The treatment of tinnitus (that’s what that buzzing is called) will vary from person to person and depend significantly on the origin of your hearing issues. But there are some common threads that can help you prepare for your own tinnitus treatment.
What Kind of Tinnitus Do You Have?
Tinnitus is incredibly common. According to one study by the Centers for Disease Control and Prevention, over 50 million Americans have experienced tinnitus symptoms. The ringing or buzzing (or any number of sounds) in your ear can be caused by a variety of underlying issues. So when it comes to treatment, tinnitus is usually divided into one of two categories:
- Medical Tinnitus: Some tinnitus symptoms are caused by an underlying medical issue, such as an ear infection, excessive earwax, or a growth, among other conditions.

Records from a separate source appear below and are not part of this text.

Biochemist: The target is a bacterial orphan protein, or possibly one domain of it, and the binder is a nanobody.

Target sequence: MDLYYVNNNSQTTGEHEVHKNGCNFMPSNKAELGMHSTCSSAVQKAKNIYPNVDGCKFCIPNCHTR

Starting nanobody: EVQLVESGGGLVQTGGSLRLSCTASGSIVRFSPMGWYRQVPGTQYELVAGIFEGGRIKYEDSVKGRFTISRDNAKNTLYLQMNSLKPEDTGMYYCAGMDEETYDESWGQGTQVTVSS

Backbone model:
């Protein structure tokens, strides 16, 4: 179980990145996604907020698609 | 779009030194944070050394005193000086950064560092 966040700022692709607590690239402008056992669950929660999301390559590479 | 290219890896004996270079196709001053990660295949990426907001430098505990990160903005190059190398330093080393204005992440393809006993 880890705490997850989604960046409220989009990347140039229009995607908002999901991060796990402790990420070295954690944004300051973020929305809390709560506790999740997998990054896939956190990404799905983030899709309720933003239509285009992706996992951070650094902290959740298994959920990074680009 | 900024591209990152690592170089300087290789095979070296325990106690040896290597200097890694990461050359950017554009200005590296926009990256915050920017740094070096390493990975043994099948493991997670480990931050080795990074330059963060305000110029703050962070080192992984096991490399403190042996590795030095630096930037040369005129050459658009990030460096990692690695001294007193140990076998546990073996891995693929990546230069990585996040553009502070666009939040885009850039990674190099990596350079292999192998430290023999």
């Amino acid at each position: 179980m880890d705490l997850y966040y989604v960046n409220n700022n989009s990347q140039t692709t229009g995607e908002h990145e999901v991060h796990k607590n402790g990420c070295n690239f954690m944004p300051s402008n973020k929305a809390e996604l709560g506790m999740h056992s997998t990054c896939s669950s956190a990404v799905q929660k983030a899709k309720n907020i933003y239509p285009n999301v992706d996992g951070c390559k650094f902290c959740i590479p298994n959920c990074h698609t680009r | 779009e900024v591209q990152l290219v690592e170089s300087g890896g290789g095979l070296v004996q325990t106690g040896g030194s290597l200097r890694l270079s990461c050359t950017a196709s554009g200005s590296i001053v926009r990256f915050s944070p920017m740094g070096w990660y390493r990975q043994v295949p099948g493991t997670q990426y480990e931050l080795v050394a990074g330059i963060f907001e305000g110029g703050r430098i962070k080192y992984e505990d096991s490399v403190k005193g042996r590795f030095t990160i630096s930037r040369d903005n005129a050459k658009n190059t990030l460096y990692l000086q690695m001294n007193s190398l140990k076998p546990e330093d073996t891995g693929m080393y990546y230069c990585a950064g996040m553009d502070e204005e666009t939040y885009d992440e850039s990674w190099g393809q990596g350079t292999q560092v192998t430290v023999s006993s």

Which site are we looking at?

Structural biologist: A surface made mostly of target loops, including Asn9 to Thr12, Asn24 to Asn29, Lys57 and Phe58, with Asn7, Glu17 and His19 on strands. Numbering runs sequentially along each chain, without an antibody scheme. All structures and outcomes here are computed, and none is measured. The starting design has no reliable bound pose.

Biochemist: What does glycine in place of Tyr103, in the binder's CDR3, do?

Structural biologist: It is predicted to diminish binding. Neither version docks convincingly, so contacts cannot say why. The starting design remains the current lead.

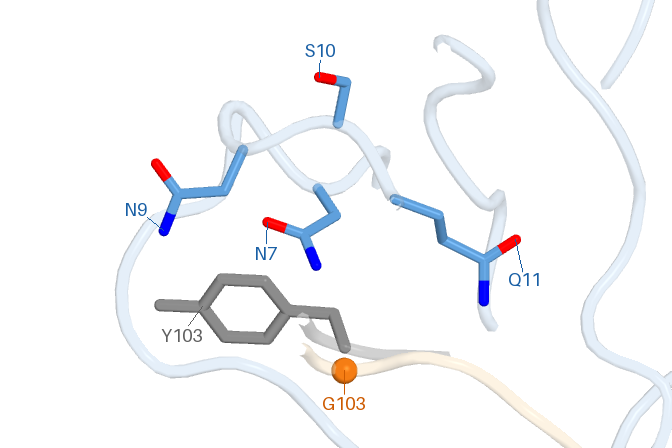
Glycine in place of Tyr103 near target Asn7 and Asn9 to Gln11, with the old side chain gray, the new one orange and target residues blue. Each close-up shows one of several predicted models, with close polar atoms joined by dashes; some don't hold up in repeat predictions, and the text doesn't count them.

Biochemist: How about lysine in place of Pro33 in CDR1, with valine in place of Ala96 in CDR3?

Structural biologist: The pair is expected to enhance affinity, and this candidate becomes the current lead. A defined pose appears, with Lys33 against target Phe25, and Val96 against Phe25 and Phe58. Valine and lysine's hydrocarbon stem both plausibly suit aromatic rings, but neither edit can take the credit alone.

Medical professionals will typically attempt to treat the underlying issue as their primary priority.
- Non-Medical Tinnitus: “Non-medical” nomenclature is usually reserved for tinnitus caused by hearing damage or hearing loss. Over time, exposure to damaging noise (such as the noise at your construction site) can cause persistent, severe, and chronic tinnitus. Non-medical tinnitus is often more challenging to treat.
The type of tinnitus you have–and the root cause of the hearing ailment–will determine the best ways to treat those symptoms.

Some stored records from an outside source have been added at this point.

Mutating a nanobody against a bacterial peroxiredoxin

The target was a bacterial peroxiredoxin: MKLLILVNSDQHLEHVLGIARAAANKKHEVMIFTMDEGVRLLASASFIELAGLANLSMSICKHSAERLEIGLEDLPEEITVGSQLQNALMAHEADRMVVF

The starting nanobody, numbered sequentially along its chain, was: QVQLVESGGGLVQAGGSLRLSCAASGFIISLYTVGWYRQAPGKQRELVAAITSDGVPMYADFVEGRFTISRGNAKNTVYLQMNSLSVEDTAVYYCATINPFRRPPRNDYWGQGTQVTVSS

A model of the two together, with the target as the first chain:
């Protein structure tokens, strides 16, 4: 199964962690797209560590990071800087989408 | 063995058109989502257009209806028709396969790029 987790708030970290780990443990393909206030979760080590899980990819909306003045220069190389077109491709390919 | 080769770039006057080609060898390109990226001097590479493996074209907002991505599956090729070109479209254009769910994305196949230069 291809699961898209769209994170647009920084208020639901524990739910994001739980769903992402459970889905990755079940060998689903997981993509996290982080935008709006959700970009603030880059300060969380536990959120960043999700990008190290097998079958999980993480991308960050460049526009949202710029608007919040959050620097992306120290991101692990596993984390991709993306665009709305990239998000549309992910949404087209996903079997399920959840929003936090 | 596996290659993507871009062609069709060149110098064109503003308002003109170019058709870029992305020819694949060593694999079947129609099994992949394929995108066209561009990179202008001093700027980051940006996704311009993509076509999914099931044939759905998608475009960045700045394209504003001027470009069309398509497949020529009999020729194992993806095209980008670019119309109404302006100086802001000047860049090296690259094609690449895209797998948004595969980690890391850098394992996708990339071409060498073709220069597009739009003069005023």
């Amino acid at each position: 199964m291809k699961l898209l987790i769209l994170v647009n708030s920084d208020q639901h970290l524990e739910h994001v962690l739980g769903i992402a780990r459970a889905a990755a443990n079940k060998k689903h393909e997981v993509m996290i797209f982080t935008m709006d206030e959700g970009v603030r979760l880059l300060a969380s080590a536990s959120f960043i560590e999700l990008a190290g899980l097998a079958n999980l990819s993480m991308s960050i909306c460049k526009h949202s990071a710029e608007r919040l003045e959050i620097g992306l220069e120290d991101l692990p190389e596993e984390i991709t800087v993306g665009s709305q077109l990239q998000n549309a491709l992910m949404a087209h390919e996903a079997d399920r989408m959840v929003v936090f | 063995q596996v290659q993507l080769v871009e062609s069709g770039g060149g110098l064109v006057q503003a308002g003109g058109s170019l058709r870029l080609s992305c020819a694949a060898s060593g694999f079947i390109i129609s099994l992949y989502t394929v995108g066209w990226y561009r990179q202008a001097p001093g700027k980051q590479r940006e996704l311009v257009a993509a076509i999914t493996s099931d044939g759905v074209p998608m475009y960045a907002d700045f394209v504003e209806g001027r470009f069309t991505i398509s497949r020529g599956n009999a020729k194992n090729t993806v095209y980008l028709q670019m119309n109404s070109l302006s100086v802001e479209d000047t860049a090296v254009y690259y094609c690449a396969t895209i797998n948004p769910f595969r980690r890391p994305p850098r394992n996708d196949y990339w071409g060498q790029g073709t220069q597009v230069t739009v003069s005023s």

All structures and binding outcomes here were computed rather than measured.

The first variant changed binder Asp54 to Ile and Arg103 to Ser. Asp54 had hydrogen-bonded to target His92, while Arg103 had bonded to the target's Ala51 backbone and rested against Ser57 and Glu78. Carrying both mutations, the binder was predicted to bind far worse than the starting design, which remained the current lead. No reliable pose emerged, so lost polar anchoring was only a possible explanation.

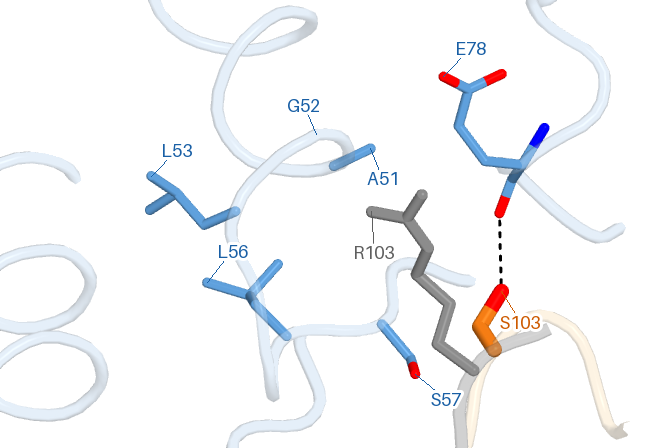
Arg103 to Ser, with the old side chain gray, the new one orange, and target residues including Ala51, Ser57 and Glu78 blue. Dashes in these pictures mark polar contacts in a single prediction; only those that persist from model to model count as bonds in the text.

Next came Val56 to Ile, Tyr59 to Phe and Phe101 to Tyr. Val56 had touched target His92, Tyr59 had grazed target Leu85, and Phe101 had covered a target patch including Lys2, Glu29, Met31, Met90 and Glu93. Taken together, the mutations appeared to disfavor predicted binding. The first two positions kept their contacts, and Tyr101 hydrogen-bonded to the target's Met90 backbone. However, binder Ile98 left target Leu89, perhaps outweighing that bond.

Treatments for Medical Tinnitus
If your tinnitus is caused by an underlying medical condition, it’s likely that treating your original illness or ailment will relieve the ringing in your ears. Treatments for medical tinnitus may include:
- Antibiotics: If your tinnitus is caused by an ear infection (that is, a bacterial ear infection), your doctor may prescribe antibiotics. Once the infection clears up, it’s likely that your hearing will return to normal.
- Hydrocortisone: Certain types of infections will not respond to antibiotics. (Viral infections, for example, never respond to antibiotic treatments). In these cases, your doctor may prescribe hydrocortisone to help you control other symptoms.
- Surgery: When your tinnitus is caused by a tumor or other growth, doctors may perform surgery to remove the mass that is causing your tinnitus, especially if your symptoms are diminishing your quality of life.
If your tinnitus is caused by a medical issue, you’ll want to see a doctor to receive personalized treatment options.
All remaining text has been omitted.